Splitting a single flat home network into VLANs for IoT, lab and trusted devices, and the small things that bite when everything used to be able to see everything.

Patch cables in a home network switch

The house network had been one flat /24 for years, which is to say every smart plug, every lab VM and my laptop all sat in the same broadcast domain and trusted each other completely. That is fine right up until you add a cheap IoT thing that phones home constantly and you start wondering who else it could be talking to.

So: VLANs. One for trusted kit, one for the lab, one for IoT that gets internet and nothing else. The router side was the easy part, a handful of interfaces and firewall rules. The painful bit was that everything had grown up assuming a flat network. mDNS stopped crossing between segments, so the printer vanished and casting from the trusted VLAN to a TV on the IoT VLAN just sat there spinning. The fix was an mDNS reflector and a couple of very specific allow rules, not the blanket "let trusted reach IoT" I was tempted to write at 11pm.

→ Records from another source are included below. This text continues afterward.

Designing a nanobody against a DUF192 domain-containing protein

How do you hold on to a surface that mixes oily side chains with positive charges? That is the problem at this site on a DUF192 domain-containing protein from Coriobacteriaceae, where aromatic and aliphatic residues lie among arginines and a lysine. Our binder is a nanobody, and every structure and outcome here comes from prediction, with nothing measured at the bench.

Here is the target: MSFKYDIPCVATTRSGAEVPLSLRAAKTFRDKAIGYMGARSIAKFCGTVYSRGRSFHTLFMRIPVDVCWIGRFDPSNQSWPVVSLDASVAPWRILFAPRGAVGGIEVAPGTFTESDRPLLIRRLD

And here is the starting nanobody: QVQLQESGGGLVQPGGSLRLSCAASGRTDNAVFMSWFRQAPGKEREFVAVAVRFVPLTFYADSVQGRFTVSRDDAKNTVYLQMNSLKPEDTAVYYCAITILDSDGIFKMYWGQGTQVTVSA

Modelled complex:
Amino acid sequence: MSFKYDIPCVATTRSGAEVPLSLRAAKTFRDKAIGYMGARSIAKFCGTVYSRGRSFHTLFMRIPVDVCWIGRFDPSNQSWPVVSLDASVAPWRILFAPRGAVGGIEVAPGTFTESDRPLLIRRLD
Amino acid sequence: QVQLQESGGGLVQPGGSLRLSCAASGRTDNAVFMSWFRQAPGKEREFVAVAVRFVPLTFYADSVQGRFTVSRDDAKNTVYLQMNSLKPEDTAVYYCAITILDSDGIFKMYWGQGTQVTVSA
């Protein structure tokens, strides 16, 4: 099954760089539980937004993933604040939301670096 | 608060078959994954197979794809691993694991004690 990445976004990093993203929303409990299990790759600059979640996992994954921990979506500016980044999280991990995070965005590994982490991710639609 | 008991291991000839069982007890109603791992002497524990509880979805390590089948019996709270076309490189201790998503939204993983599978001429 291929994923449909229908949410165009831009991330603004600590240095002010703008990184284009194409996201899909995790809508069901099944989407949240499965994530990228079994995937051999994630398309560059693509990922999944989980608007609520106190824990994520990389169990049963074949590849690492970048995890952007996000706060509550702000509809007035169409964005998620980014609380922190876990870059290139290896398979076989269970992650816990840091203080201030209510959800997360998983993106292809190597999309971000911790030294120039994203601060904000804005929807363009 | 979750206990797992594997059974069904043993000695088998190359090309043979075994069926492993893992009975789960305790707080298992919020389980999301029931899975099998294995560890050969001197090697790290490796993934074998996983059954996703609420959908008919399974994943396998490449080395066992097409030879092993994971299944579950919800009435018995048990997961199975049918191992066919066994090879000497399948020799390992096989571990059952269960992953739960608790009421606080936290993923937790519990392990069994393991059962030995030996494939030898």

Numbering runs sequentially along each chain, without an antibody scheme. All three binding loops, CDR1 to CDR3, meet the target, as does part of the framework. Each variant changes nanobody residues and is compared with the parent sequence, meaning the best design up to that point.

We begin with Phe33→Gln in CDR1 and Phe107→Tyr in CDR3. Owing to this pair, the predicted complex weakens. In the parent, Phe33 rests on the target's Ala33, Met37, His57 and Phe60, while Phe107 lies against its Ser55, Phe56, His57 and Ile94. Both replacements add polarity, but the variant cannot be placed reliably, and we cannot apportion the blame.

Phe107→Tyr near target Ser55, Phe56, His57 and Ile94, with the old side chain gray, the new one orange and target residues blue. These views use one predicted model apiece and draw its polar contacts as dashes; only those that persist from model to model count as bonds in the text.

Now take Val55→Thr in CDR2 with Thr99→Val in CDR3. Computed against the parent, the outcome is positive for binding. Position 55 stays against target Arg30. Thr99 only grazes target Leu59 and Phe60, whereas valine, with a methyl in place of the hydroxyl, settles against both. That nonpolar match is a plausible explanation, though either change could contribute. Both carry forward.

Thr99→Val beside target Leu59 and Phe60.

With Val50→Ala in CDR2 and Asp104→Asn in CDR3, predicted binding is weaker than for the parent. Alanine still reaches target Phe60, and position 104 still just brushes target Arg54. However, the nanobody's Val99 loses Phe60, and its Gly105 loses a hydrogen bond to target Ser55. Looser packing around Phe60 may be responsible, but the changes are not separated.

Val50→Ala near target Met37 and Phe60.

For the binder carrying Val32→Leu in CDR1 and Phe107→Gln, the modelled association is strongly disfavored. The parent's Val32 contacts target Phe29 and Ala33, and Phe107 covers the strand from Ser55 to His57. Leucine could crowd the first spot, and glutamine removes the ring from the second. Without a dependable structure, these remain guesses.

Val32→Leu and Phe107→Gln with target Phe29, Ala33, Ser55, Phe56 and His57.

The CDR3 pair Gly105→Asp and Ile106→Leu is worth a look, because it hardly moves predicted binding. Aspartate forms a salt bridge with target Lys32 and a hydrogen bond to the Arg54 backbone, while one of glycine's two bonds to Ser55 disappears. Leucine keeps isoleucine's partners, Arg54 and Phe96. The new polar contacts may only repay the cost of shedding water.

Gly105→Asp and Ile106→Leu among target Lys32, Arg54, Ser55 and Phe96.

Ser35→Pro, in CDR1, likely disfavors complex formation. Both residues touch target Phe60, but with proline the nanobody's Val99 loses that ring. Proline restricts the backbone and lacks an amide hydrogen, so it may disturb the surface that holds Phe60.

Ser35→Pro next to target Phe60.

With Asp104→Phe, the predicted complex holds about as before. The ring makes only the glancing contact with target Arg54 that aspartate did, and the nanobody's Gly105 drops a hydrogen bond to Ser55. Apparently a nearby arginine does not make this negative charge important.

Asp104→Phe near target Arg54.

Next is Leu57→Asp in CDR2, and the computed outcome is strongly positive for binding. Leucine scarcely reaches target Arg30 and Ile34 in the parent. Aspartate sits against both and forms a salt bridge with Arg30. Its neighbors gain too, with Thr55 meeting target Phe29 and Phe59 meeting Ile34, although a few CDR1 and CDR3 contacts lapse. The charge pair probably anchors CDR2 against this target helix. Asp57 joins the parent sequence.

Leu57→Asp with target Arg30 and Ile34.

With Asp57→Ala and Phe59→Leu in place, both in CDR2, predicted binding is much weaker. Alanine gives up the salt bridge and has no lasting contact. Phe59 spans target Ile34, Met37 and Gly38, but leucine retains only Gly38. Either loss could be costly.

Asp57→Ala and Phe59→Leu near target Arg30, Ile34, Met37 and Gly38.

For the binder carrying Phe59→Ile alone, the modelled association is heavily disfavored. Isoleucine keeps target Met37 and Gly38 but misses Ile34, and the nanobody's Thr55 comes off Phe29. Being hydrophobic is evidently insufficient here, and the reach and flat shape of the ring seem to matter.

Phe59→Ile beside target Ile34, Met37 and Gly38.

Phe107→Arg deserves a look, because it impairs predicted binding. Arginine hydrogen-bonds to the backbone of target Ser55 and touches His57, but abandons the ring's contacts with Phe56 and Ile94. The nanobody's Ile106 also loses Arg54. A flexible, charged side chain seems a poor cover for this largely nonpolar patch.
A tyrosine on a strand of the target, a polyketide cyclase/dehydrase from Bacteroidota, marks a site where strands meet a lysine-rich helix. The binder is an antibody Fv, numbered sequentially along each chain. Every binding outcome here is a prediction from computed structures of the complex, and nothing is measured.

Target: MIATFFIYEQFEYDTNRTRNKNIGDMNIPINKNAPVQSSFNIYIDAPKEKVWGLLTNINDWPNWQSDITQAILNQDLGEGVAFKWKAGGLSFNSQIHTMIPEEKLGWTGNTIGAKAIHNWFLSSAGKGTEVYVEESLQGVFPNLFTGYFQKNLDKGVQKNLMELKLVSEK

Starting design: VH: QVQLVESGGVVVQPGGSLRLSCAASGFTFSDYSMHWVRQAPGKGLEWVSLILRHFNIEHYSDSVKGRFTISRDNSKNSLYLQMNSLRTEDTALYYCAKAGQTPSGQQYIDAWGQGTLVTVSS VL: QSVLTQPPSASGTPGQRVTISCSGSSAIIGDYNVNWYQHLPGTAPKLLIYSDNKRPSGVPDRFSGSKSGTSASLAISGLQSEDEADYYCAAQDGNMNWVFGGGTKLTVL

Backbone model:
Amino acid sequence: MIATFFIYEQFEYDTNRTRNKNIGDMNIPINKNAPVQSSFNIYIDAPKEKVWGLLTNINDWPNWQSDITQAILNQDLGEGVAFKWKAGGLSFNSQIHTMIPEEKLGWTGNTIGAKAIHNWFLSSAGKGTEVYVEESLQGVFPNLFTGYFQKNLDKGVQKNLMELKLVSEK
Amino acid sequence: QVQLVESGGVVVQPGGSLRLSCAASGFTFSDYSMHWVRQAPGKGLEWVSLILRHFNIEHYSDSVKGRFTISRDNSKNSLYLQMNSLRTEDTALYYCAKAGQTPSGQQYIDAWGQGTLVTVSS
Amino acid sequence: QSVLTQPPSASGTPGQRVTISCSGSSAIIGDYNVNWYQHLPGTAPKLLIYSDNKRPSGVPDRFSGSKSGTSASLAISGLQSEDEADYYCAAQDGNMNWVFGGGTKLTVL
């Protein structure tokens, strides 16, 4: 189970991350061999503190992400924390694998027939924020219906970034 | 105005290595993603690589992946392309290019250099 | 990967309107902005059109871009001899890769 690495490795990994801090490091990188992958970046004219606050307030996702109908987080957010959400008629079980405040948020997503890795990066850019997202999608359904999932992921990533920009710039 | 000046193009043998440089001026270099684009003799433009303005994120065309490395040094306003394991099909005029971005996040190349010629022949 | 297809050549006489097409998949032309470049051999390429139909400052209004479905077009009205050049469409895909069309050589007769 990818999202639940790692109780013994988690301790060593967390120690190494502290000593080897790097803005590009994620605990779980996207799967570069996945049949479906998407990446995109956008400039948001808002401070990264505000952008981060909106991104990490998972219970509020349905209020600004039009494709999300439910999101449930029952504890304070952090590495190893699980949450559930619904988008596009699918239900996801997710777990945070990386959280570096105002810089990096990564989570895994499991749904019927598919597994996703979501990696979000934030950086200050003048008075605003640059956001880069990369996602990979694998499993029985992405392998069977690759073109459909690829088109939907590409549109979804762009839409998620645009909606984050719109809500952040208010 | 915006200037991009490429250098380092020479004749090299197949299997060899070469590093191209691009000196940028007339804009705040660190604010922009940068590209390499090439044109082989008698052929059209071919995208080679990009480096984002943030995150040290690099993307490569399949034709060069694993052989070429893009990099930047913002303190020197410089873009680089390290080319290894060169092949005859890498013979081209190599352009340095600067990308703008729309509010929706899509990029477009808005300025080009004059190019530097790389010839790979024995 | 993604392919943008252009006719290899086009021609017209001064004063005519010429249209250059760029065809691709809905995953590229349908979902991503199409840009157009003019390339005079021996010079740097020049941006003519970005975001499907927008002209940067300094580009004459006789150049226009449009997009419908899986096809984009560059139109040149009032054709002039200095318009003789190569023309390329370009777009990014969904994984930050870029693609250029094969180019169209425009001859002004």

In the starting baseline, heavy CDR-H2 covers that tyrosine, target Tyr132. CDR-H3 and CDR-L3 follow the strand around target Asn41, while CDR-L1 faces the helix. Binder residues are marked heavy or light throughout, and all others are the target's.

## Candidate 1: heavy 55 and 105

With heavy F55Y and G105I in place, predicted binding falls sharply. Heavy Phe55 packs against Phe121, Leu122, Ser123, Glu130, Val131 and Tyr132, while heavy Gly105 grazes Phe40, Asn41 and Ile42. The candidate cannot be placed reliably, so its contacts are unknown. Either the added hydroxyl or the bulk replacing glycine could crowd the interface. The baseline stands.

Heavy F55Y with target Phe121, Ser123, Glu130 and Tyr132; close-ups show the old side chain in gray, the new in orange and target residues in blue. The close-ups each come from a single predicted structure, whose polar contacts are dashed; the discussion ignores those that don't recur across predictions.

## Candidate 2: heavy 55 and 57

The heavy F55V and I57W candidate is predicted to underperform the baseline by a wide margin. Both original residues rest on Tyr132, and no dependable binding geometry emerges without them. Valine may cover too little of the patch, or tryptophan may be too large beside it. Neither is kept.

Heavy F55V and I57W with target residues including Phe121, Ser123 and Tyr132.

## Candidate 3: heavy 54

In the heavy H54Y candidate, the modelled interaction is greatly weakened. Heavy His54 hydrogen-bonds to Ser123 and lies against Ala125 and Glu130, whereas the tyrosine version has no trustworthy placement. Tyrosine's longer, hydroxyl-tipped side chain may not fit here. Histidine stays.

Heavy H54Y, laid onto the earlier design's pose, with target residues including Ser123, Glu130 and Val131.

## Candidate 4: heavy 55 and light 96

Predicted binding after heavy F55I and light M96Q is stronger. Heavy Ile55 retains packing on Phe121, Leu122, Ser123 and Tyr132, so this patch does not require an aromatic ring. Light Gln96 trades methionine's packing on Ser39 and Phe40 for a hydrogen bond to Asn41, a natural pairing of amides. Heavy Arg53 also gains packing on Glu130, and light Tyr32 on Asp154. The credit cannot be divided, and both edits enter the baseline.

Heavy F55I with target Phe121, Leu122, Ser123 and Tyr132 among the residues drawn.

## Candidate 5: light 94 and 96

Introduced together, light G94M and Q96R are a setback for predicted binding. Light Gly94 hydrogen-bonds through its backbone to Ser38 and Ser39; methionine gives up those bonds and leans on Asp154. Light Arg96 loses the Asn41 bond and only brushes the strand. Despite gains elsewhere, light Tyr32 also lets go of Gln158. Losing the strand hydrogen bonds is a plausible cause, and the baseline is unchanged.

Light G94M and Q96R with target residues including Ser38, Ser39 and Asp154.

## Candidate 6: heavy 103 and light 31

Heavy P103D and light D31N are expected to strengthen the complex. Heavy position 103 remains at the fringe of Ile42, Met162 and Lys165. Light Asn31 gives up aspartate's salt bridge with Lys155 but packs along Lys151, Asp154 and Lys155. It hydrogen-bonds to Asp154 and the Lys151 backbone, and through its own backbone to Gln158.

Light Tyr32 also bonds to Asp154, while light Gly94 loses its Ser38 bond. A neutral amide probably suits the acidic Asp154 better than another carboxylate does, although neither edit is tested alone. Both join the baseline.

The other trap was DHCP. Half the lab had static leases pinned to the old subnet, so they came up with addresses that no longer routed anywhere. I caught it because nothing in the lab could reach the gateway, which at least fails loudly.

It works now and I can finally answer "what can the doorbell talk to" with a rule rather than a shrug. Worth doing. Just don't do the IoT segment last, do it first, because that is the whole reason you started.